To see my post explaining ELB 2011, my goals, and other participants, go here.
My Update: Well, I was able to exercise most days last week. I broke my record of every day by having to deal with this for two days:
We had another snow storm last week and by chance, our heater went out the same day. Apparently there was an unconnected problem with the boiler that shot the system to the North Pole. I know that a little while ago there was a challenge prompt about how to stay motivated in the cold winter months and I remember how I said that it was a “no-brainer”. I would like to apologize profusely for such a blatant lie.
It’s impossible to get up the energy to exercise in cold weather. (I’m ignoring all of those healthy folks that run in 30 deg weather, etc – they at least have a warm home to return to.)
I literally sat around just shivering for two days and two nights before they finally fixed it. I thought that doing some exercise would actually be a good thing to do with such low temps – get the body moving and the blood flowing. The only problem was the clenching my muscles were already doing just to stay warm while sitting down.
I did notice one thing when I was shivering my way through this week: I was not happy about the lack of exercising. In fact, I was downright angry when I woke up the second morning to numb toes knowing that I wouldn’t be able to get in a routine. There was a whole-hearted attempt at doing a set by the second night, but it was so difficult to stay warm, that I quit and peevishly called the emergency maintenance number to file another report. If this had happened last year, I’m sure that I would have used it as an attempt to get out of exercising – a bit like a snow day. This year, I was actually angry that the cold was getting in my way.
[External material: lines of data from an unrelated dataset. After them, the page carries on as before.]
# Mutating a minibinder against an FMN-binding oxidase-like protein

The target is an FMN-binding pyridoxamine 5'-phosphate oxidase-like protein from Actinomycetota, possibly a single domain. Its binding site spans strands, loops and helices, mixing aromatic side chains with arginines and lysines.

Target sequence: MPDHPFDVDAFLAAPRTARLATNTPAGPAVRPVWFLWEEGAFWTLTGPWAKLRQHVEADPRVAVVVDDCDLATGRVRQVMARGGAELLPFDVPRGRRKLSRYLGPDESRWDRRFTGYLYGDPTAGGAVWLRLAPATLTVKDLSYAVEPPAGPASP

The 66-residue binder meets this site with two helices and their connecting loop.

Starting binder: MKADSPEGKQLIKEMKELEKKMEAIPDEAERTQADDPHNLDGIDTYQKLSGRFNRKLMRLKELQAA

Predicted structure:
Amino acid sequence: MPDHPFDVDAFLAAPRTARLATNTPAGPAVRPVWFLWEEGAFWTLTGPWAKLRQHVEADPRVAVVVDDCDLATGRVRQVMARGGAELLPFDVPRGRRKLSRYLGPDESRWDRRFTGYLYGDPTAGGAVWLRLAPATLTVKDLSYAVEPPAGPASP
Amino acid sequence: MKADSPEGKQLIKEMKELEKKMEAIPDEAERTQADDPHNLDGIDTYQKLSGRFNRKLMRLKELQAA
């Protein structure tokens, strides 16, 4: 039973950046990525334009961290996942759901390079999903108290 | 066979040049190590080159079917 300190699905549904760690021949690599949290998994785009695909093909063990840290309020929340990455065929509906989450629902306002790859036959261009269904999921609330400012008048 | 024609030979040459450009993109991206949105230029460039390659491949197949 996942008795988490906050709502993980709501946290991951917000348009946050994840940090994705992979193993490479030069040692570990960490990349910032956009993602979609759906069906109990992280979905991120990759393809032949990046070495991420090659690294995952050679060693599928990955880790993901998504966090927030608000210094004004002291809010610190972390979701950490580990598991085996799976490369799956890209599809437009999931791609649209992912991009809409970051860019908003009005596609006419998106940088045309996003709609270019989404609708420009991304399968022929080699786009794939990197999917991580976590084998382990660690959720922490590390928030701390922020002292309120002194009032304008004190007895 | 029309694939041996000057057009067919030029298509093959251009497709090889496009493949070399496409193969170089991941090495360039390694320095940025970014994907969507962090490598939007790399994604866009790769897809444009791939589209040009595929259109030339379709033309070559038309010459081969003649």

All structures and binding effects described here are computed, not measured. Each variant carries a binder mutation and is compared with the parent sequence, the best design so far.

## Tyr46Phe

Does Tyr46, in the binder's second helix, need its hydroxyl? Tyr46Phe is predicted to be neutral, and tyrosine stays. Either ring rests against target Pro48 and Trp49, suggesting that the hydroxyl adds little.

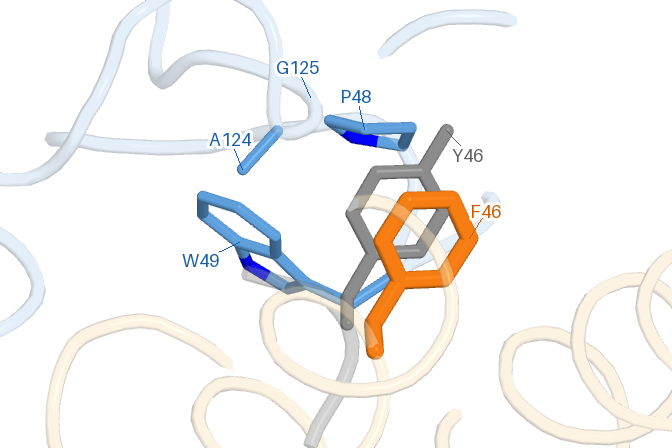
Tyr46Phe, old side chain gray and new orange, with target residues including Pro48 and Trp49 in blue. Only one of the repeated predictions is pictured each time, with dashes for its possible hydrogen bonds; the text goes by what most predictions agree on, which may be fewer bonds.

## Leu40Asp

So, there was a LOT of tea drinking.
When the heat did pop on, I started exercising right away. In fact, I was able to convince my hubby to try out a few routines, too. 🙂 All-in-all, it was a great week. Considering.
Challenge Week 6 Prompt: How to get out of a rut.
In a lot of ways, ruts are excuses. We develop ruts and then use them as an excuse to stop what we’re doing. I develop ruts very easily – I get bored with the same types of food, I tire of waking up at the same time to do exercises, and I dislike doing the same type of routine. To fight the exercise rut, I have a series of exercises that I inter-change to spice things up. I also do pilates during the evening if my mornings are needed for other things (like grocery shopping, etc). What I dislike, however, is a food rut.
Lately, I’ve taken to eating a lot of stir fry – lots of garlic, a bit of soy, a sprinkle of kombu dashi, a couple of mushrooms, a bit of onion, and lots of greens with some egg mixed in. I plop this on rice and it makes for a really healthy and hearty meal. The nice thing is how I can really mix up the type of veggies I cook – I can add a bit of daikon or carrot or I can change up the greens. It’s so versatile, that I eat it at least 2 or 3 times a week.
In-between the stir fry meals, I eat pasta or other ethnic foods to jazz things up. I also eat a lot of rice. Rice on its own can be delicious, but I like to eat things with my rice to add flavor. One of those things is Kintokimame no ama-ni. Or simmered kidney beans.
These are excellent with a bowl of rice – they’re just sweet enough and sauced enough to bring out the fluffiness of the rice. I also love how it gives me a much needed protein boost to my meals.
Kintokimame no ama-ni
Note: I use splenda in this recipe because it cuts down on the horrific amount of sugar needed otherwise. If splenda isn’t your thing, go ahead and use about 2 cups sugar – try one cup first and taste it to see if you need it sweeter.
2 cups kidney beans (I used about 1 pound dry – just wash and soak overnight)
1/2 cup cold water
1/2 cup sugar
12 packets splenda (or the 1/2 cup conversion equivalent)
1 tbsp soy sauce (I use Yamasa)
Place beans in medium pot and cover beans with water (or use the soaking liquid if using dry beans).
Boil over high heat, skimming off any bubbly scum.
Pour in 1/2 cup cold water and drop the temp to medium high. Bring to a boil, covered. Cook beans for about an hour until soft.
Add the sugar and dissolve. Cook for another 5 minutes and add soy sauce.
Bring to a boil and then turn off the heat. Let cool. The longer it sits, the thicker it becomes. The flavors blend together once it’s cool.